● Data for this exercise:
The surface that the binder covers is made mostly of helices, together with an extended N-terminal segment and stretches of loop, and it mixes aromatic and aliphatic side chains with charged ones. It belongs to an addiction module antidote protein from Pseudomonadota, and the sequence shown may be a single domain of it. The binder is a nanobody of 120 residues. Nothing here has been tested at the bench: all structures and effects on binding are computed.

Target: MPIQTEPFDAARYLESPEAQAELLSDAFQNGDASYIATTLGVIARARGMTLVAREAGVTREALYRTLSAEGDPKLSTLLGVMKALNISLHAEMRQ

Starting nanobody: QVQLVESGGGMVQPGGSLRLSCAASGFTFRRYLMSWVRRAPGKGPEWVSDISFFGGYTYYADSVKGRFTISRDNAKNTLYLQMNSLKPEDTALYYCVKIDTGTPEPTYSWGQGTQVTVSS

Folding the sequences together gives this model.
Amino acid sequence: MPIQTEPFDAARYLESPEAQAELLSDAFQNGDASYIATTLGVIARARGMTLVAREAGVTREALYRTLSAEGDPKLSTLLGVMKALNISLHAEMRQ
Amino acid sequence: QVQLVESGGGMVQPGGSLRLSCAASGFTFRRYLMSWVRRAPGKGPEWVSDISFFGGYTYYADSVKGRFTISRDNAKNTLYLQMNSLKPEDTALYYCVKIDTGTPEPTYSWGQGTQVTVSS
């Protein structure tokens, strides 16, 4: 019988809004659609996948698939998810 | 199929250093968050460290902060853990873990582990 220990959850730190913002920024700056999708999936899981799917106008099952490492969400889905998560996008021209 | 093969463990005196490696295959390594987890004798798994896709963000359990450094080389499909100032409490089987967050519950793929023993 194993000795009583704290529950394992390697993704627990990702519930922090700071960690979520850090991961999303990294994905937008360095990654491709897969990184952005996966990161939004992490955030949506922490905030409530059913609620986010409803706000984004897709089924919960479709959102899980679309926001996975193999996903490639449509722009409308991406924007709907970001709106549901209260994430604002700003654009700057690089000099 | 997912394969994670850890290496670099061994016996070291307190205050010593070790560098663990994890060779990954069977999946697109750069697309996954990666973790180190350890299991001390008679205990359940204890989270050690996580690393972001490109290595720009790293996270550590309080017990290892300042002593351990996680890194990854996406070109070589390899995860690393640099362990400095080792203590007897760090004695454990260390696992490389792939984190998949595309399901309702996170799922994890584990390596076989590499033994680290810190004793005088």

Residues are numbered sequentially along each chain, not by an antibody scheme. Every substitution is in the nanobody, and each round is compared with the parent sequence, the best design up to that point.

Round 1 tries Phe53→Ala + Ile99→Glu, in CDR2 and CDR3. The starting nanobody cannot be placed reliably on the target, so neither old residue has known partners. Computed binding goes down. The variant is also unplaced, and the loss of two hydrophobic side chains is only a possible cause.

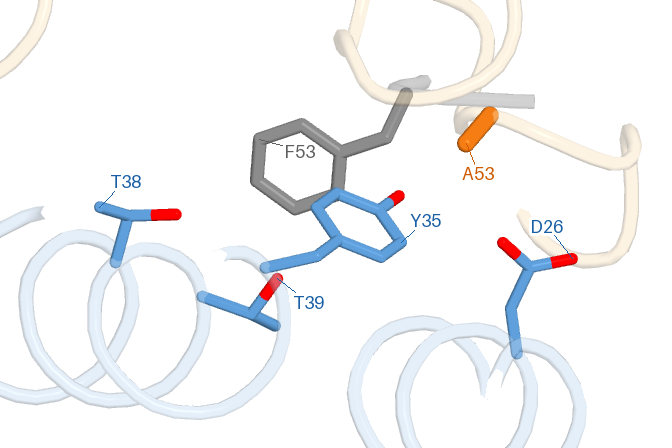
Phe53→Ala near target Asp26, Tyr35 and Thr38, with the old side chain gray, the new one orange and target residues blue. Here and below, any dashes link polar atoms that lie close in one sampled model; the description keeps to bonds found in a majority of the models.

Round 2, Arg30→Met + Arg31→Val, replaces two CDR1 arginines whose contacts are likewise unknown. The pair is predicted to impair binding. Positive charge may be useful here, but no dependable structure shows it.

...

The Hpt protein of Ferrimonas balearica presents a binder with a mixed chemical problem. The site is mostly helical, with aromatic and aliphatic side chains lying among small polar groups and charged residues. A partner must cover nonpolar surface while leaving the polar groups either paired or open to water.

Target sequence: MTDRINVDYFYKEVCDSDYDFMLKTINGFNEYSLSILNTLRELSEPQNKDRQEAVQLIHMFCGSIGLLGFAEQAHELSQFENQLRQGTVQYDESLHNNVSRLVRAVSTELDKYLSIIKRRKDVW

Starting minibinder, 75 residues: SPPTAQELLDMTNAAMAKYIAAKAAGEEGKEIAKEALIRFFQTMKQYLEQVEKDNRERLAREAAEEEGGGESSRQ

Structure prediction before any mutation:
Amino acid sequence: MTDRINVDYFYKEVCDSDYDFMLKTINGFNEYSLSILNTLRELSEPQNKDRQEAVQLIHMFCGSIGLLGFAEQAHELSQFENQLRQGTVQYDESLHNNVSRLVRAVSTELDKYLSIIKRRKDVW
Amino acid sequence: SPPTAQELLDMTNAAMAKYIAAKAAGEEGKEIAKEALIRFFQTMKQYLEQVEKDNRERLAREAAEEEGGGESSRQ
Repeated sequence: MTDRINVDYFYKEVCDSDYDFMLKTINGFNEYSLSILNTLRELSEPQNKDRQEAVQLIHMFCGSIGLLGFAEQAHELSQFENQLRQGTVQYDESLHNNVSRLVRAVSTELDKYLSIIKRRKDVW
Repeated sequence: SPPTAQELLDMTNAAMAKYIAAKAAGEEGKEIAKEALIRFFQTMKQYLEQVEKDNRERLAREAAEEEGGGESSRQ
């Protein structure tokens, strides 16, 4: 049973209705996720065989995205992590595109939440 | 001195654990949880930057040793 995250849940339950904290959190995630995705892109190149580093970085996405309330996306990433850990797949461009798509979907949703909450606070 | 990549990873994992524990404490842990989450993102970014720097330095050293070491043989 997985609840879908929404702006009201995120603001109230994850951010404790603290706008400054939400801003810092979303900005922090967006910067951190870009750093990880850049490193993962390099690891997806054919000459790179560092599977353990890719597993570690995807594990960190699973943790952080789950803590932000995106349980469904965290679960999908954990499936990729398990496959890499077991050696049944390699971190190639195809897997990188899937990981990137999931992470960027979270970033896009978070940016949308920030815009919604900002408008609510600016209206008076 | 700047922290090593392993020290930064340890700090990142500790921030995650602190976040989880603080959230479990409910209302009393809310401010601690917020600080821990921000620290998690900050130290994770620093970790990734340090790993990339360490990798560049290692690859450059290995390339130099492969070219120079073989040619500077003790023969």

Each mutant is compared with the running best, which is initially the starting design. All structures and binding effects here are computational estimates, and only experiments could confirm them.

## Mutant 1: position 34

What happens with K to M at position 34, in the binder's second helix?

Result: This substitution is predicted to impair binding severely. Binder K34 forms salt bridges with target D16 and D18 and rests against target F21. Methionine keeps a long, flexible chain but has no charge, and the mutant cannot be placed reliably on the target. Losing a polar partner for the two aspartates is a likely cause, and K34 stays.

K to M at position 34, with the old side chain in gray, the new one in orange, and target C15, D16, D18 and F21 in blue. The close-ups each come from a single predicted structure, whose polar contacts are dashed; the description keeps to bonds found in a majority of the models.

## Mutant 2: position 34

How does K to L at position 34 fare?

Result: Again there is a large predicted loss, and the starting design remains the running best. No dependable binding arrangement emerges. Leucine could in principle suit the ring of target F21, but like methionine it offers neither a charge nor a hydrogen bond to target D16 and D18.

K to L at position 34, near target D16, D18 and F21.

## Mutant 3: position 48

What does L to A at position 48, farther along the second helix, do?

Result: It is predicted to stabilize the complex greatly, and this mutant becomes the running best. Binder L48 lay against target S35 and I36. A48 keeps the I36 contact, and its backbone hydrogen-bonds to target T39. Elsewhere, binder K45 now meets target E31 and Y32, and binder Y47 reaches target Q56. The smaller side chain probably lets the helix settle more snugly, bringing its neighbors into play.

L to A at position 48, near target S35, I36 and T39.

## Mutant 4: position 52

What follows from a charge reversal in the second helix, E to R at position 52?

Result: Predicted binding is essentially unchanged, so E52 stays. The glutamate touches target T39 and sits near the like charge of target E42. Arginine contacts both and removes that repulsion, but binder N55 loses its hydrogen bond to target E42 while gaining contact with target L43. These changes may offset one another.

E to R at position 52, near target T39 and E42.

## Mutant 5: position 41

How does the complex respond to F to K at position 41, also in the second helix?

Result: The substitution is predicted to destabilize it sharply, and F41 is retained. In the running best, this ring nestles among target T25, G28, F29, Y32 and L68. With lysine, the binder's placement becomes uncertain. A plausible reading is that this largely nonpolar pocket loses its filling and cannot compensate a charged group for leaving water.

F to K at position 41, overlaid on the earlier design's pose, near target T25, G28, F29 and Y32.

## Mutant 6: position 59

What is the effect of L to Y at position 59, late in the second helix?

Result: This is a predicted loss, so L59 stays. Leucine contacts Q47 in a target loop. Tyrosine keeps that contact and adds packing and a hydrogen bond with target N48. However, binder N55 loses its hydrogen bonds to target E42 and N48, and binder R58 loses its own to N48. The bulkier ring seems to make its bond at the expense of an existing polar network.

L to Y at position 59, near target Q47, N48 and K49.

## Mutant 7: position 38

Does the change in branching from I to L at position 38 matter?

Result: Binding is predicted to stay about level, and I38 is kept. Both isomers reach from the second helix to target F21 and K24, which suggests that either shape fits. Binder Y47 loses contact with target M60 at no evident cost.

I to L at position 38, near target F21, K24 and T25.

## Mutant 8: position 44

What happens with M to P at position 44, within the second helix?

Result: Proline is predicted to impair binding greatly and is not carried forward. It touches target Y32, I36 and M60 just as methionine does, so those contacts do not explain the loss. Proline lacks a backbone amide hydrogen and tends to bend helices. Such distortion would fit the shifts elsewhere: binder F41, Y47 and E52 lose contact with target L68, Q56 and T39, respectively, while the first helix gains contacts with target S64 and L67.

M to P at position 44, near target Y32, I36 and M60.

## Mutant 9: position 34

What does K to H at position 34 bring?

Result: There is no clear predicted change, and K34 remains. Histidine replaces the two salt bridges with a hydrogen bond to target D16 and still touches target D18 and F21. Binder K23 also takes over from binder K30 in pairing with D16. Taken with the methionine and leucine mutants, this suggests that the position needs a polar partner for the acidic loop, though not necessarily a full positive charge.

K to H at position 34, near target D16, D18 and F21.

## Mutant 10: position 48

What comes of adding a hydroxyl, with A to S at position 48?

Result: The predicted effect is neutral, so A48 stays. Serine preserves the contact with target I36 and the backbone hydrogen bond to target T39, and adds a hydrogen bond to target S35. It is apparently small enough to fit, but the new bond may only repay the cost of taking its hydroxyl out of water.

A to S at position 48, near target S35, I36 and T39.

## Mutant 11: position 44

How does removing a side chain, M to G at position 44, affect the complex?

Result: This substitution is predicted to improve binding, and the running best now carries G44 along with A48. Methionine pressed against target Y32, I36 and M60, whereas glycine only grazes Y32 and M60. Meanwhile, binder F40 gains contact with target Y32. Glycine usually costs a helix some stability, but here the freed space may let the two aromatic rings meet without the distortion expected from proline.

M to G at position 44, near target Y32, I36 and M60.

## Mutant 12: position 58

--

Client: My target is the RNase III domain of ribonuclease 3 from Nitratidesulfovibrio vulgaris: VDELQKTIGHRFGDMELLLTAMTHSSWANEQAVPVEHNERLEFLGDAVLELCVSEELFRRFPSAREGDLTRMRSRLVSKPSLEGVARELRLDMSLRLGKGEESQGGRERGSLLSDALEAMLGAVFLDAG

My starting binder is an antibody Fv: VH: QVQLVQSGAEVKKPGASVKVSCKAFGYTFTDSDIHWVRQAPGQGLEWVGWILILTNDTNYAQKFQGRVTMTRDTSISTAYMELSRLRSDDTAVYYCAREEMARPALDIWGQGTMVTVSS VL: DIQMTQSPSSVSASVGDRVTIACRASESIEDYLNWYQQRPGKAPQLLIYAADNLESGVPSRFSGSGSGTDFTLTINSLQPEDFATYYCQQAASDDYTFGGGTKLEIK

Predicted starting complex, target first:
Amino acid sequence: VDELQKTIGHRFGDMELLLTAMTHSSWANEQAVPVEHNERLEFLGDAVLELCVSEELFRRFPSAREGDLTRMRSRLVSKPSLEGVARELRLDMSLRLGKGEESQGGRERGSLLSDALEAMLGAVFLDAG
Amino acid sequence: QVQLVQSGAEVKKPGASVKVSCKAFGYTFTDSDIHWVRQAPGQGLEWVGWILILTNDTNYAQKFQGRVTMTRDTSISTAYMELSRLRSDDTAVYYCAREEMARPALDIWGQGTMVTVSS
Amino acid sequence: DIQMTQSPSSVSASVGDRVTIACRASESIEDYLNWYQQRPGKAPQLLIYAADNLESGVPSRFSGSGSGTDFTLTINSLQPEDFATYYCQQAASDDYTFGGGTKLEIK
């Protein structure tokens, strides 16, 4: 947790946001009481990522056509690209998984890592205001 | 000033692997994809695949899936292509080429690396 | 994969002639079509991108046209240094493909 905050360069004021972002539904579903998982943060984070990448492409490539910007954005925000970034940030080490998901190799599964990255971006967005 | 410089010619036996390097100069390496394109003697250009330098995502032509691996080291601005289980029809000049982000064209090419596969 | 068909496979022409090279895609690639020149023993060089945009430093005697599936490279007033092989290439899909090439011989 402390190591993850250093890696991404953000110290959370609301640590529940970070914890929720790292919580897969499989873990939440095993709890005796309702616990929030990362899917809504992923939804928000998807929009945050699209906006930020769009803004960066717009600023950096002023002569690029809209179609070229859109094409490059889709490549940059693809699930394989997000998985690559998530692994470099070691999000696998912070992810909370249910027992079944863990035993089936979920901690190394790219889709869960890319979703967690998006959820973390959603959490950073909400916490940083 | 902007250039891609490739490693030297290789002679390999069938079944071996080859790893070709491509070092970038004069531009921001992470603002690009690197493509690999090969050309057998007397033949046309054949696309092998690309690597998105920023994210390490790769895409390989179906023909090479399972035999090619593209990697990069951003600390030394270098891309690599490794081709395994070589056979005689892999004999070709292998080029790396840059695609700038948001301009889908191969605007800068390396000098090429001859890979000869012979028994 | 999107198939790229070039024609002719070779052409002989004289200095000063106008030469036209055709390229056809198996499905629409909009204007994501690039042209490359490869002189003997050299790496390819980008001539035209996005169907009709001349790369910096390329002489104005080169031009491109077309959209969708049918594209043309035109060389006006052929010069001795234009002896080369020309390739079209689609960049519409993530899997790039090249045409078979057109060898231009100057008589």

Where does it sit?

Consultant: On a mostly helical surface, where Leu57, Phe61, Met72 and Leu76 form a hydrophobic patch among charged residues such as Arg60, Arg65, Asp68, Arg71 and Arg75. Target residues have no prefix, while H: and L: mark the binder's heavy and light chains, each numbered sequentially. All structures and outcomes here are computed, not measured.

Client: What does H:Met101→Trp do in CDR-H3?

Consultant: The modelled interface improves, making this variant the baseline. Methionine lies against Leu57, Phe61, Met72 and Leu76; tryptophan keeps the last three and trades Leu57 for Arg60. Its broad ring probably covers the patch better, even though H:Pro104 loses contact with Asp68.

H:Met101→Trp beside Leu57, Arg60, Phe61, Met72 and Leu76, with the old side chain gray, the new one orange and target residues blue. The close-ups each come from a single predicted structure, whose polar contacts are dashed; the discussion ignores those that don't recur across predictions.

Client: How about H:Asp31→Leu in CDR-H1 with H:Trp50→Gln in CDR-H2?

● Exercise directions: Your answer must consist solely of the lines above between the line holding "## Mutant 7: position 38" and the line holding "What happens with M", inclusive, copied exactly.

● Solution to the exercise:
## Mutant 7: position 38

Does the change in branching from I to L at position 38 matter?

Result: Binding is predicted to stay about level, and I38 is kept. Both isomers reach from the second helix to target F21 and K24, which suggests that either shape fits. Binder Y47 loses contact with target M60 at no evident cost.

I to L at position 38, near target F21, K24 and T25.

## Mutant 8: position 44

What happens with M to P at position 44, within the second helix?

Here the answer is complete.